札幌竹林強化部長 本州での経験を故郷に還元する

意気込みを語る札幌の竹林強化部長(撮影・西塚祐司)

 北海道コンサドーレ札幌は今季から強化部長の職を復活させ、室蘭市出身で前名古屋強化担当の竹林京介氏(42)が就任した。強化面を向上させてJ1定着を目指したいクラブは、前職でリーグ優勝経験のある道産子の手腕に期待を寄せている。竹林強化部長に地元での新たな挑戦について思いを聞いた。

 6シーズンぶりに強化部長職が復活した。前任の三上大勝GM(46)が13年から現職を務め、不在だった。同GMと鈴木智樹スカウト(32)が中心だった強化部に新戦力として加わる。

 竹林氏 北海道出身ということで野々村(芳和)社長、三上さんとずっと親しくさせてもらっていて、いずれは北海道に帰って来て還元するのもいいんじゃないのと言ってもらっていた。京都で9年スカウトと強化をやって、名古屋ではほとんど強化担当。本州でやってきたことを地元で還元するという思いはめちゃめちゃあります。僕が入って今までと変わらずじゃ、期待に応えたことにならない。

 京都、名古屋での豊富な経験を生かす。

 竹林氏 京都のスカウト時代、年間何試合見たのかってくらい見た。24歳からスカウトをやらせてもらって、当時一番若いスカウトだった。いろいろなところへ行かせてもらった。海外も含めて。他クラブのスカウト、ひと回り以上離れた先輩たちが優しくしてくれた。かわいがってもらいながら選手やサッカーの見方を教わった。外に出る機会が多く、人脈は作らせてもらったので、それをこのチームでうまく活用できたら。その部分も期待してくれてると思うので。

 頂点を知る男だ。名古屋では10年にJ1優勝を経験した。J1定着を目指す札幌は、今季からミハイロ・ペトロビッチ監督(60)が就任し、新たなスタートを切った。そんなチームと古巣を重ねて見ている。

 竹林氏 チームが1つの方向に向かって上り詰めていくのを見てきた。このクラブもすごく同じような雰囲気を感じてる。ミシャさんが来て新しいサッカーを取り入れていくという点では、名古屋にピクシー(ストイコビッチ元監督)が来た時の雰囲気と似ている。ここから強くなっていくなというのは本当に感じている。

 沖縄キャンプでは、毎日選手の練習に熱視線を送る姿があった。

 竹林氏 自分のところの選手を把握しないと外に目を向けられないので。なかなか同行ってないみたいだけど、時間をもらった。ミシャさんのサッカーは賢くなきゃいけないし、走り勝たなきゃいけないというところを含めて、そういう選手の発掘、選手のサポートをうまくできればいい。
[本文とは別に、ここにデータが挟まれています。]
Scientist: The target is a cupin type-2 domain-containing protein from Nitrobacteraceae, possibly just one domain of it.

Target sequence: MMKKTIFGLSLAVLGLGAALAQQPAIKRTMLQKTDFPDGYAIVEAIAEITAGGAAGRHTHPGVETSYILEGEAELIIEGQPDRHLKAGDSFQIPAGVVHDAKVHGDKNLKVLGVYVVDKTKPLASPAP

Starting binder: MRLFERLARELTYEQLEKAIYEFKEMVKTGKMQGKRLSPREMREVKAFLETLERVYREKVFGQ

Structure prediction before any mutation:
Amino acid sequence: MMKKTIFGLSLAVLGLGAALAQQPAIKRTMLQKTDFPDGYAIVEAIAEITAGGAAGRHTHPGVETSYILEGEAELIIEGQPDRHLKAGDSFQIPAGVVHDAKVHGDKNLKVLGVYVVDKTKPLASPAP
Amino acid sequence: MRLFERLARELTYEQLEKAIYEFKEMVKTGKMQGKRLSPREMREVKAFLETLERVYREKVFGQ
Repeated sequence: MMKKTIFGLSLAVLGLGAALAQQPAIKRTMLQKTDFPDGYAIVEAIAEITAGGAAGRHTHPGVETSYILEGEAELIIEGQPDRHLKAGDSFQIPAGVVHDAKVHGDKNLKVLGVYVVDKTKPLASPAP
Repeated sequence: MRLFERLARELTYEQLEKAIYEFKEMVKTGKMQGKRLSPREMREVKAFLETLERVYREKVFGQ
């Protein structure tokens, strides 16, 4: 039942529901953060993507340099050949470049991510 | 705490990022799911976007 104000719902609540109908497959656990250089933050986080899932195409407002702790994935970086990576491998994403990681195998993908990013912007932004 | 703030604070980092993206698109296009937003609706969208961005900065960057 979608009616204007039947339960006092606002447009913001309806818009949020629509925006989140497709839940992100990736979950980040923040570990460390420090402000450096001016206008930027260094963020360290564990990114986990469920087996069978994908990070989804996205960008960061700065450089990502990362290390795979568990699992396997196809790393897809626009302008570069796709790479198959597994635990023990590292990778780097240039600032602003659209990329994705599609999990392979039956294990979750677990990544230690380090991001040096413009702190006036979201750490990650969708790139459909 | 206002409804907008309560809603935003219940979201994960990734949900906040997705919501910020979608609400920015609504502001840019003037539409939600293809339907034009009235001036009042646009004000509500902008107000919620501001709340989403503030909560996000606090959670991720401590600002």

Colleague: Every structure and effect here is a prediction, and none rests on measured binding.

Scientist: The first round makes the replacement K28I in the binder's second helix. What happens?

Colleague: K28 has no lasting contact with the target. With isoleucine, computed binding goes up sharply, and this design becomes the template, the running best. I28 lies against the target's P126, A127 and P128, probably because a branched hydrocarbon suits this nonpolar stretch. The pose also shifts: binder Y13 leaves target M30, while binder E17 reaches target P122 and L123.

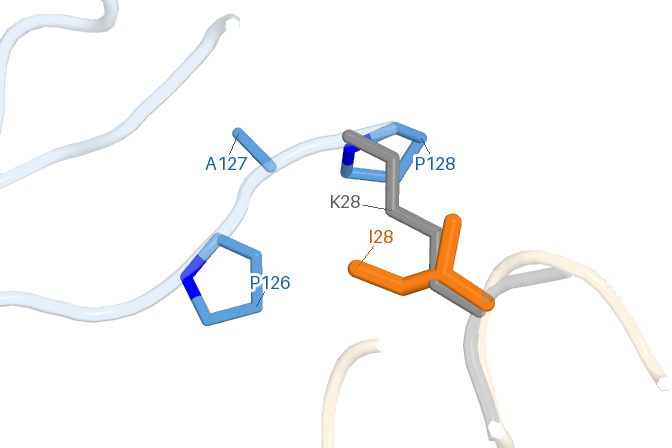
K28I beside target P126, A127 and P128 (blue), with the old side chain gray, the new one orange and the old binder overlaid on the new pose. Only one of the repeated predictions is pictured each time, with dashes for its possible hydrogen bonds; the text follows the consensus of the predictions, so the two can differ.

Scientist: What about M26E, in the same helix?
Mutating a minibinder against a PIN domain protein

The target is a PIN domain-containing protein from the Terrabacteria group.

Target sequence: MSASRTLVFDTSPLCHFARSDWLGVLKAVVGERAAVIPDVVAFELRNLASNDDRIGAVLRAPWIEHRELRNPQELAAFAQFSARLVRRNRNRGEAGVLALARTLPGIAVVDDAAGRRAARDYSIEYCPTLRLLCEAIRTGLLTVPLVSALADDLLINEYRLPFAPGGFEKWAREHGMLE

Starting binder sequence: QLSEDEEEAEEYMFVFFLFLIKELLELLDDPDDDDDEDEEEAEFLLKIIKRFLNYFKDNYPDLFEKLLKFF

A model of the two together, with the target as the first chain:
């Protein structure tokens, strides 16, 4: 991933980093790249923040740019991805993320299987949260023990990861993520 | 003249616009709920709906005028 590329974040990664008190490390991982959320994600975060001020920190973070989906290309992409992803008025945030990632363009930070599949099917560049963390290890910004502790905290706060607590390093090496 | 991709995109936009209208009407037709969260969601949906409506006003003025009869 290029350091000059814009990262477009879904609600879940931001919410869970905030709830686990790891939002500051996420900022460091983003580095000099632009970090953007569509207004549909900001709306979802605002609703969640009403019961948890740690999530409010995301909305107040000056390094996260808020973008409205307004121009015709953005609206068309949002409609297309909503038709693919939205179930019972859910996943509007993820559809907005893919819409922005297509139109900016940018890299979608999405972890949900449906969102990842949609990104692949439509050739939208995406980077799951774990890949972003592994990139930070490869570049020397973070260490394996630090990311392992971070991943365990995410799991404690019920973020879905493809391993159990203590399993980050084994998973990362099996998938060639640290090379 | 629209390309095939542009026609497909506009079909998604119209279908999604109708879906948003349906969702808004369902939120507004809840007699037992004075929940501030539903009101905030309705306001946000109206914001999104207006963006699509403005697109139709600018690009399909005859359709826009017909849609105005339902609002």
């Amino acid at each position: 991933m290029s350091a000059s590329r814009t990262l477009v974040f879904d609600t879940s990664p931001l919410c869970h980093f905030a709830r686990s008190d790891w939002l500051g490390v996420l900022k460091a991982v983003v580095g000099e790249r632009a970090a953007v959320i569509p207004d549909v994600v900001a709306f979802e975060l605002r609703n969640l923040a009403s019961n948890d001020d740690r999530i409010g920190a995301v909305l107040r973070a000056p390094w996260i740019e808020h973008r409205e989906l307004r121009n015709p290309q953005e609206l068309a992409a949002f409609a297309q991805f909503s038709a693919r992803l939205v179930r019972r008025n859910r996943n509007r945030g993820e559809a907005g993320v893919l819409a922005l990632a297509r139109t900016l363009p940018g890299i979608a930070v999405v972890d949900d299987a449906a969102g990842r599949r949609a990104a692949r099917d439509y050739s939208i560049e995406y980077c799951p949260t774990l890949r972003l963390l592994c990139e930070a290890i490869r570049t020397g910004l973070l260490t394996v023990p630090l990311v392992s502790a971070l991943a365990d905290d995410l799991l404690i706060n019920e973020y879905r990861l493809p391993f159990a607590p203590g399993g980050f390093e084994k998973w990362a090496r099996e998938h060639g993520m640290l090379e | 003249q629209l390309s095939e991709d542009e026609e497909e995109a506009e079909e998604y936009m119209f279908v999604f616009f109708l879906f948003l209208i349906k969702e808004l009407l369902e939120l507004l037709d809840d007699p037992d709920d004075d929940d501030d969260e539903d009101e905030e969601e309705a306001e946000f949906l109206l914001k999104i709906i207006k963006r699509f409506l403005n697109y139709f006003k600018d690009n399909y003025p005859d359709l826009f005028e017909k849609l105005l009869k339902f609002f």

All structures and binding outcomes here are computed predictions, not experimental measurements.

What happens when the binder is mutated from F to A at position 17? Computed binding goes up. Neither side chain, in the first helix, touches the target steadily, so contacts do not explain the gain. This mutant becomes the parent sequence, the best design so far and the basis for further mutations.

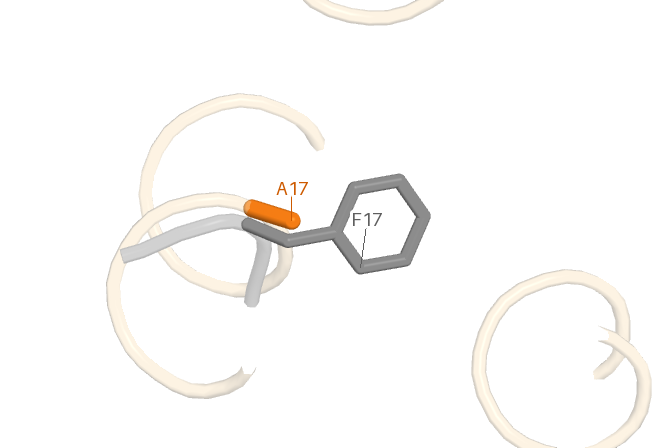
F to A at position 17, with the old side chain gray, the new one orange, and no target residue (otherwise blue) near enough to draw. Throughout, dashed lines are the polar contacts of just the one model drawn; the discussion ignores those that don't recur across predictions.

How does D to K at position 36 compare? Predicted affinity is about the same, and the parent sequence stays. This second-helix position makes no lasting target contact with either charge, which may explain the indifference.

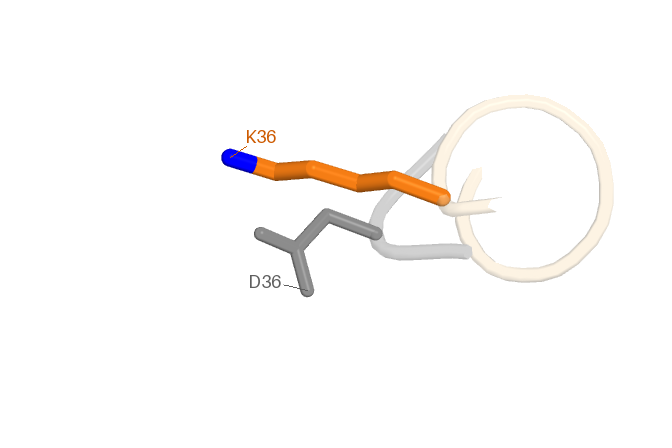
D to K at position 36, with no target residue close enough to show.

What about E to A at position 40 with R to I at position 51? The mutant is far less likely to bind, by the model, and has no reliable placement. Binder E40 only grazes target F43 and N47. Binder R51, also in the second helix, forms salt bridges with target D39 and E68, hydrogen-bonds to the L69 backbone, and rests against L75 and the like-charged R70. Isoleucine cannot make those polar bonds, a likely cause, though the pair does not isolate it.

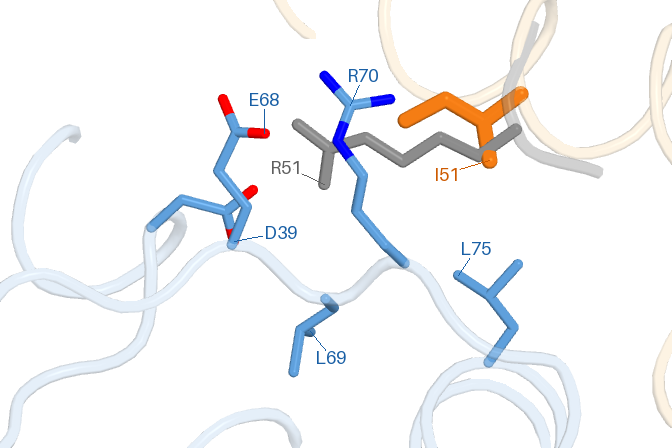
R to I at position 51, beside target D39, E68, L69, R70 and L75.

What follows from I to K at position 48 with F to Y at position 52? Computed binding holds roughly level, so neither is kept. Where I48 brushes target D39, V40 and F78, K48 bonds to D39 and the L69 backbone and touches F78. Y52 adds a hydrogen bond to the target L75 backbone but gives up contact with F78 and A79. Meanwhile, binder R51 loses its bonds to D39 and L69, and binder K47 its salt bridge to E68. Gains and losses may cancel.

 近年、クラブはレベルが高まる東南アジアを開拓し、ベトナム、タイから積極的に選手を獲得し、リーグでも先駆けとなっている。多角的な視点を持つチームの今後の強化方針とは。

 竹林氏 チャナティップはすごくいい選手。先に動いていたのは、素晴らしいこと。それでもまずは北海道内ですね。まずはアカデミーでしょうけど、今まで見てきた関東、関西も。札幌のアカデミーは全国的にもしっかりやれているし、自信を持っていいクラブだと思っている。リスペクトしながら、外に目を向けるやり方がいい。【取材・構成=保坂果那】

 ◆竹林京介(たけばやし・きょうすけ)1975年(昭50)8月25日、室蘭市生まれ。室蘭桜ケ丘小2年から桜ケ丘サッカー少年団でサッカーを始める。室蘭港南中-室蘭大谷高(現北海道大谷室蘭高)-国士舘大。ポジションは主にMF。96年から横浜Fでマネジャー、98年から京都でチーフスカウト兼強化担当、08年から名古屋で強化担当を歴任した。